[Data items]
---*---

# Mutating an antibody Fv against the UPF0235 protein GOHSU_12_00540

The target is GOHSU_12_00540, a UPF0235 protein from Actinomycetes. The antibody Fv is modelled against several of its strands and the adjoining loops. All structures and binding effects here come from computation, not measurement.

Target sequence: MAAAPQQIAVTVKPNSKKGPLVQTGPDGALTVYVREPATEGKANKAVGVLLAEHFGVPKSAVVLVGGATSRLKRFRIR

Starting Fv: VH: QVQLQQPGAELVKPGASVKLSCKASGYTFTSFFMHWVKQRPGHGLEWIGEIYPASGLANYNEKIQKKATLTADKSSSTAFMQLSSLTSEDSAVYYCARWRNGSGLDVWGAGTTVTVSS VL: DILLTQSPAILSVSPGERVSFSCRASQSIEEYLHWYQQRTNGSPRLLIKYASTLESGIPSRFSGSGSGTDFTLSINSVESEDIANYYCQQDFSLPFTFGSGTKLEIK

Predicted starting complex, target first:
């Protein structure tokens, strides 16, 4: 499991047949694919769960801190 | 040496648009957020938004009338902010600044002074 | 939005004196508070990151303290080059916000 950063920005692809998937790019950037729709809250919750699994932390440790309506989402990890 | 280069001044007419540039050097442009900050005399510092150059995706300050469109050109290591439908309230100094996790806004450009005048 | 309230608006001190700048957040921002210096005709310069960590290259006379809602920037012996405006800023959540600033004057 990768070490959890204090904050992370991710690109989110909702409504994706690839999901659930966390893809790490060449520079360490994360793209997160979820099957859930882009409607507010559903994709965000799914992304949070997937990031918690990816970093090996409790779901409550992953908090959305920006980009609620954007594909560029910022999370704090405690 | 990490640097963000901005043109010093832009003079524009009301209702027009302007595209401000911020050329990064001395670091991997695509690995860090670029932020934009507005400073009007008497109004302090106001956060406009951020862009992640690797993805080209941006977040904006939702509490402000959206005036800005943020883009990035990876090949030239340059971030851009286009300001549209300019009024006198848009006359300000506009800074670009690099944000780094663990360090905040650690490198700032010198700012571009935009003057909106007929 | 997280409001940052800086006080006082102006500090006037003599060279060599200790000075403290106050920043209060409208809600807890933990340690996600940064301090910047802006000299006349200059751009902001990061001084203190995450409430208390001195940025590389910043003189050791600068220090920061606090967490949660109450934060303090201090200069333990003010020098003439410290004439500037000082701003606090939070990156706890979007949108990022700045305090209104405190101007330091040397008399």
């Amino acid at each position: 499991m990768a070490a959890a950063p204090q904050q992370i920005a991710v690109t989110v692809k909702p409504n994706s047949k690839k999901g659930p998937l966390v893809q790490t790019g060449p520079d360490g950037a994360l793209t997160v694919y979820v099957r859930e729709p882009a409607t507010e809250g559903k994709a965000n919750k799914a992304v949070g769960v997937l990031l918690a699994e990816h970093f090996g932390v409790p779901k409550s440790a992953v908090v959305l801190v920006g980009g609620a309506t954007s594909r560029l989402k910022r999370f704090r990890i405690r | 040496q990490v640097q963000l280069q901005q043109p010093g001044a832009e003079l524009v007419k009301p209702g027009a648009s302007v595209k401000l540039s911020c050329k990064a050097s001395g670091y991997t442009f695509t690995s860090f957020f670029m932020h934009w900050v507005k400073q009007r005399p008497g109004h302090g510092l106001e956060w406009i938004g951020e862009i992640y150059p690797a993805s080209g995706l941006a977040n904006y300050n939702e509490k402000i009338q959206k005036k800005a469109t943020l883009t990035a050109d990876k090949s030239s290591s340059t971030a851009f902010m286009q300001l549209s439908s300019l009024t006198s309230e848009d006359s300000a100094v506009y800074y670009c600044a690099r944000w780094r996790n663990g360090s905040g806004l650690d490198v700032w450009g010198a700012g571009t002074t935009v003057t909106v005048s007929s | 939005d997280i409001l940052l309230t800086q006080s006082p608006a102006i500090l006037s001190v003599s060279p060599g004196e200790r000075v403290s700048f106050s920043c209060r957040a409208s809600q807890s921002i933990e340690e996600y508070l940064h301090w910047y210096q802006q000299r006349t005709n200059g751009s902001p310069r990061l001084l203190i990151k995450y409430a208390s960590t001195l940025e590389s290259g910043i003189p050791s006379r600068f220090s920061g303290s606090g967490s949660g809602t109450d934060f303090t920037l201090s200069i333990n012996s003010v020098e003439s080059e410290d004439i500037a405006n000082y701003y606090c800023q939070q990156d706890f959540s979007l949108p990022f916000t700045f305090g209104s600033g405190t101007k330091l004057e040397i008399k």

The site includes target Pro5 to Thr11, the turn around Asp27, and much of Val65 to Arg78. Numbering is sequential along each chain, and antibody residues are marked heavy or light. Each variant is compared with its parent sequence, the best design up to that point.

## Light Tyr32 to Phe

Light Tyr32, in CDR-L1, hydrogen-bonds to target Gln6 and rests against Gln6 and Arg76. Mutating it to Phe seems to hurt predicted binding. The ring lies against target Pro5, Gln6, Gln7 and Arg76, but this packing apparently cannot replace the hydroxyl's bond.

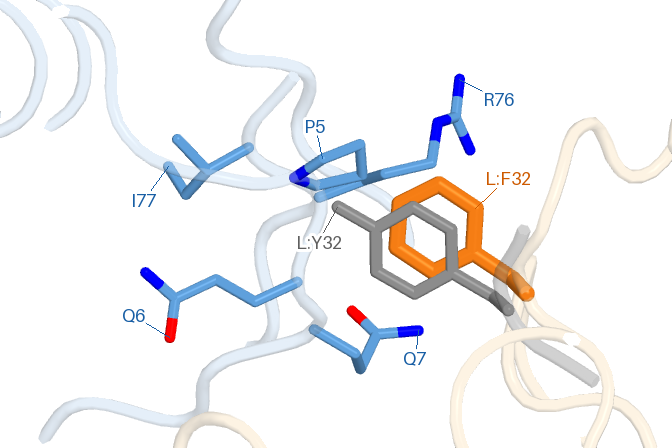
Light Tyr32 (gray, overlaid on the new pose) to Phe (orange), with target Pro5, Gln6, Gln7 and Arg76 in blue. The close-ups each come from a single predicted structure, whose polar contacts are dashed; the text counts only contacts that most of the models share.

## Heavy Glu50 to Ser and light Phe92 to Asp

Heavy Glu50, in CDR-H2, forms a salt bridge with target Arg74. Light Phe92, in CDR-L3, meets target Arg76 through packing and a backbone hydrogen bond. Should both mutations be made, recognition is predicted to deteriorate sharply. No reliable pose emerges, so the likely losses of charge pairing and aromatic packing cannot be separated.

---*---

(Problem details): A word-for-word copy of the entries, from the first line through the line containing "Predicted starting complex, target", is the whole answer.

(Answer box):
# Mutating an antibody Fv against the UPF0235 protein GOHSU_12_00540

The target is GOHSU_12_00540, a UPF0235 protein from Actinomycetes. The antibody Fv is modelled against several of its strands and the adjoining loops. All structures and binding effects here come from computation, not measurement.

Target sequence: MAAAPQQIAVTVKPNSKKGPLVQTGPDGALTVYVREPATEGKANKAVGVLLAEHFGVPKSAVVLVGGATSRLKRFRIR

Starting Fv: VH: QVQLQQPGAELVKPGASVKLSCKASGYTFTSFFMHWVKQRPGHGLEWIGEIYPASGLANYNEKIQKKATLTADKSSSTAFMQLSSLTSEDSAVYYCARWRNGSGLDVWGAGTTVTVSS VL: DILLTQSPAILSVSPGERVSFSCRASQSIEEYLHWYQQRTNGSPRLLIKYASTLESGIPSRFSGSGSGTDFTLSINSVESEDIANYYCQQDFSLPFTFGSGTKLEIK

Predicted starting complex, target first:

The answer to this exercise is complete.